[DATA FOR THIS EXERCISE — start]

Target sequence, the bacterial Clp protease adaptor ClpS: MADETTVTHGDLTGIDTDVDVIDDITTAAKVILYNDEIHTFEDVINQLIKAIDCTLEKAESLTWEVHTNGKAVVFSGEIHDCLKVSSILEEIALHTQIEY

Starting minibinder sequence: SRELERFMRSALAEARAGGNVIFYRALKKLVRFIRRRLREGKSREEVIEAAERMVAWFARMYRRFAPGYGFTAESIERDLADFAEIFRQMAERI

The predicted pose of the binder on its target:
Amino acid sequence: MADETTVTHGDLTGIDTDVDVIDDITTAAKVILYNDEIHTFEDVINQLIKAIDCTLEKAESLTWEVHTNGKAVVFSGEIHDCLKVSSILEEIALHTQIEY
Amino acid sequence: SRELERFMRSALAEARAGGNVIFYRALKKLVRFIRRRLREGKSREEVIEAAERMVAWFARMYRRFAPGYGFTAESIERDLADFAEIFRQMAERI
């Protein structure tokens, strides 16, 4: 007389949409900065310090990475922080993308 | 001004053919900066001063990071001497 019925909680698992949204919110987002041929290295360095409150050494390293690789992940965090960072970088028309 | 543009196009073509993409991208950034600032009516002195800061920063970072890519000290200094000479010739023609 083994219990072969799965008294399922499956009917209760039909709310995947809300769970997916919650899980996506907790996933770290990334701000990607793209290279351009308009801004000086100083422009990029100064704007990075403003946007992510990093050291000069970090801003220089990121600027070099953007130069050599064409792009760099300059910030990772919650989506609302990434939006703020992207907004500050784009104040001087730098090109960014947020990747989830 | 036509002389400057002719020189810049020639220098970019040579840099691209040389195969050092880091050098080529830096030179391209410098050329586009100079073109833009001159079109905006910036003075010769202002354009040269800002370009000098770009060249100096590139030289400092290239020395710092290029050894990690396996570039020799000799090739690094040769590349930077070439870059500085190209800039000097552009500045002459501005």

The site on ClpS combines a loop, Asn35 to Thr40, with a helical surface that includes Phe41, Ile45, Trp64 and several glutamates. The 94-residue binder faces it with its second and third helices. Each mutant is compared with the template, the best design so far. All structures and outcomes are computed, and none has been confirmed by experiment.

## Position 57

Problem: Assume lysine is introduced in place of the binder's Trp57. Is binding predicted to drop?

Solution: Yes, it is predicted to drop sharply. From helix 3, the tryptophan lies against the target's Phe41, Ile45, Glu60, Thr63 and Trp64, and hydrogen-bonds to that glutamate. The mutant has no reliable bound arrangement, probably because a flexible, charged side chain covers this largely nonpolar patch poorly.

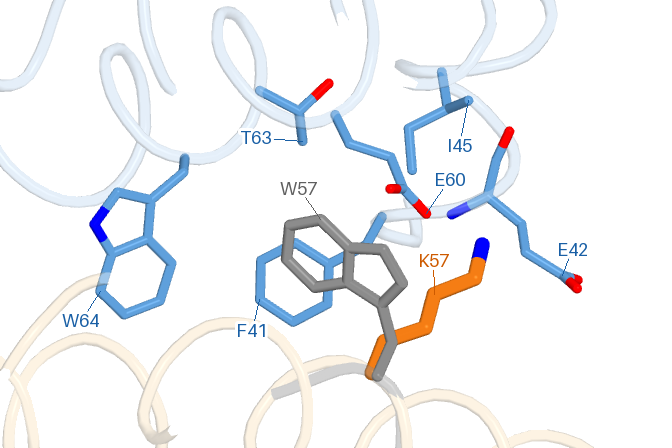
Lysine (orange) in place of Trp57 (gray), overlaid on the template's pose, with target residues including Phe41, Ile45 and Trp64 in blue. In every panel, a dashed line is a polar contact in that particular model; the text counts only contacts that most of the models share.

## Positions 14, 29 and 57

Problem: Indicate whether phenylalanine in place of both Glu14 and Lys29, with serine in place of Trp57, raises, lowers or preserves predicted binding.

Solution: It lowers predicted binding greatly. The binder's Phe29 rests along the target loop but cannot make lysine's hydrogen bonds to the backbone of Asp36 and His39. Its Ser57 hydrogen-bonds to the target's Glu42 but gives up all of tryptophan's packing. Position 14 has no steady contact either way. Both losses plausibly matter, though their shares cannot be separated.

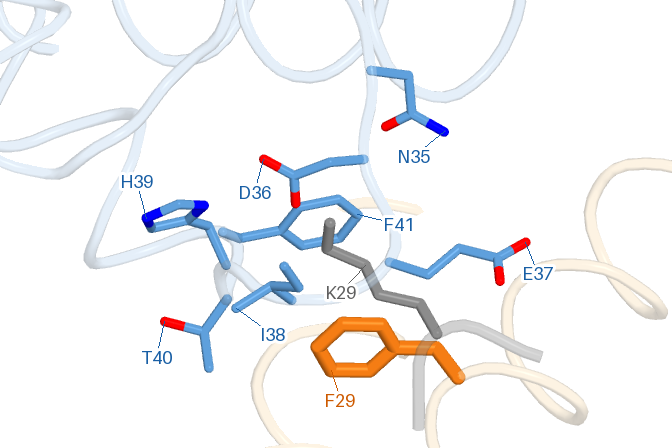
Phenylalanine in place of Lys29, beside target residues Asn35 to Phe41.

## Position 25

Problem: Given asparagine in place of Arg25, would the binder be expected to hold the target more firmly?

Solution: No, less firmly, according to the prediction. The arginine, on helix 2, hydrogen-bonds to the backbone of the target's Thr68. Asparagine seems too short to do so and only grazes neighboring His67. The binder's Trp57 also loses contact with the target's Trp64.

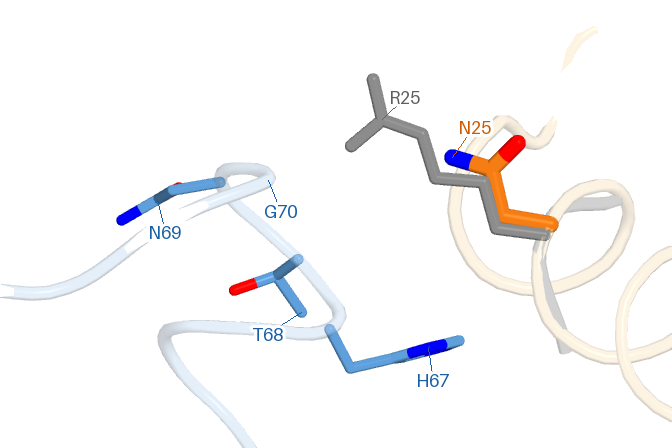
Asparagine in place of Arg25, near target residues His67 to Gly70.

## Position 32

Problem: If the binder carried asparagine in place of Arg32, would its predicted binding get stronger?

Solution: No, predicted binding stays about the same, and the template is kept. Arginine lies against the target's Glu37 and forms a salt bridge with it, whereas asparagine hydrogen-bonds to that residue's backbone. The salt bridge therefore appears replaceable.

[DATA FOR THIS EXERCISE — finish]

■ **YOUR TASK**: Only the lines from the one containing "## Position 32" through the last line of the records are to be set down, exactly as they appear.

■ **EXPECTED ANSWER**:
## Position 32

Problem: If the binder carried asparagine in place of Arg32, would its predicted binding get stronger?

Solution: No, predicted binding stays about the same, and the template is kept. Arginine lies against the target's Glu37 and forms a salt bridge with it, whereas asparagine hydrogen-bonds to that residue's backbone. The salt bridge therefore appears replaceable.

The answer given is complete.